Stored data entries:
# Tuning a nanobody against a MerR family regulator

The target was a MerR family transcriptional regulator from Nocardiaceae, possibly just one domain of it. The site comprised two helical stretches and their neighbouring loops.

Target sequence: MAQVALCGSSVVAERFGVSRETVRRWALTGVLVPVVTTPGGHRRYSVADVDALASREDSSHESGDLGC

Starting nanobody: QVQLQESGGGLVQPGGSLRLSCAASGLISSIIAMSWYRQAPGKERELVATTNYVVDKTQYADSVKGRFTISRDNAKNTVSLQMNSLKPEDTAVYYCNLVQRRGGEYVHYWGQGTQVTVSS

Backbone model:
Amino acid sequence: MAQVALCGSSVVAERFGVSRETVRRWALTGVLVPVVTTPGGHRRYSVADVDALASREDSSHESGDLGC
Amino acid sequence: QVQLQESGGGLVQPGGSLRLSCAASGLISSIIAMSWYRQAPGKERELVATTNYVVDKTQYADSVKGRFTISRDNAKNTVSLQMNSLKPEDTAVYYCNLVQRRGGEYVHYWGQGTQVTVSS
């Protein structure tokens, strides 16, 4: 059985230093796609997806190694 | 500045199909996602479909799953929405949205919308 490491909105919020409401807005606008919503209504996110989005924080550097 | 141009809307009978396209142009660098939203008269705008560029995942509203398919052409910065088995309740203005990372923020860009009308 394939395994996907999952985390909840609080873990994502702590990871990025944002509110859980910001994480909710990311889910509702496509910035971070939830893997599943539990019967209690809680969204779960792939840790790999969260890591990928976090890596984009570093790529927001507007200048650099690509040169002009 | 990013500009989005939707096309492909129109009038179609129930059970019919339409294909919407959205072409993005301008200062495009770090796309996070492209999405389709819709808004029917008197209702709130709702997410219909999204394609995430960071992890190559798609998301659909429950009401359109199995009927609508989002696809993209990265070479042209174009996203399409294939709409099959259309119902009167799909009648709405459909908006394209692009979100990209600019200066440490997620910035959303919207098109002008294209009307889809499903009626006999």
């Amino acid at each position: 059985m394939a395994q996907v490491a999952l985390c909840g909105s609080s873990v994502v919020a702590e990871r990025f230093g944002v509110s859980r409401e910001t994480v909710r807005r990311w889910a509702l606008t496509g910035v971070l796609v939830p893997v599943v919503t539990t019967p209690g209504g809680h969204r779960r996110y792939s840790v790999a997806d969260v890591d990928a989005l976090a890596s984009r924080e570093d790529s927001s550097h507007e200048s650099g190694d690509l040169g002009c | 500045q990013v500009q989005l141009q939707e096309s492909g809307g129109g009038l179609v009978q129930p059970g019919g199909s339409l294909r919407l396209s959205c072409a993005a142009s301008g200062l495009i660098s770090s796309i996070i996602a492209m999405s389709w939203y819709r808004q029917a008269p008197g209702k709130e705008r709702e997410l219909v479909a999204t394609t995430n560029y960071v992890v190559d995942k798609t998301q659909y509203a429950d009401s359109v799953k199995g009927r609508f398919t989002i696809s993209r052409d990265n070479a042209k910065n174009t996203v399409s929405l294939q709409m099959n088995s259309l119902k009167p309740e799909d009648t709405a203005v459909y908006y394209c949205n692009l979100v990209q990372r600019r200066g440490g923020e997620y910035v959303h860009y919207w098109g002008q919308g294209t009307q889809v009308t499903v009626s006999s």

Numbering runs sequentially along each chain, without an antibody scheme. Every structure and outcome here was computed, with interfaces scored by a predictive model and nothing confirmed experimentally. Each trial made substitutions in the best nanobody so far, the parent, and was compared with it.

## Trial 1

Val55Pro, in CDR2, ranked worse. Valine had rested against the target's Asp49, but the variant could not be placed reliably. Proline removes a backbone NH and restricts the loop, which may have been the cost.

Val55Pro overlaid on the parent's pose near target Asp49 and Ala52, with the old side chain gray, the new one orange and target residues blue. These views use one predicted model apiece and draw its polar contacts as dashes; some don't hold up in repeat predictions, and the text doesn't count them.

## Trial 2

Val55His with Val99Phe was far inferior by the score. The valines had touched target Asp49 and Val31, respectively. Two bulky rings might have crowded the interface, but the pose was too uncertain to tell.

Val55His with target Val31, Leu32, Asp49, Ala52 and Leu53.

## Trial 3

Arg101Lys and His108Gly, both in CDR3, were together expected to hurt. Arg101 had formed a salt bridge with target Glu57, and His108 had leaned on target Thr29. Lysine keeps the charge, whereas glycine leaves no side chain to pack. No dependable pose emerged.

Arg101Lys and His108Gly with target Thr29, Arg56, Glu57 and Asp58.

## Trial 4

▶ [What this task involves] Return each line above where the word "QVQLQESGGGLVQPGGSLRLSCAASGLISSIIAMSWYRQAPGKERELVATTNYVVDKTQYADSVKGRFTISRDNAKNTVSLQMNSLKPEDTAVYYCNLVQRRGGEYVHYWGQGTQVTVSS" shows up.

▶ [Task output]
Starting nanobody: QVQLQESGGGLVQPGGSLRLSCAASGLISSIIAMSWYRQAPGKERELVATTNYVVDKTQYADSVKGRFTISRDNAKNTVSLQMNSLKPEDTAVYYCNLVQRRGGEYVHYWGQGTQVTVSS
Amino acid sequence: QVQLQESGGGLVQPGGSLRLSCAASGLISSIIAMSWYRQAPGKERELVATTNYVVDKTQYADSVKGRFTISRDNAKNTVSLQMNSLKPEDTAVYYCNLVQRRGGEYVHYWGQGTQVTVSS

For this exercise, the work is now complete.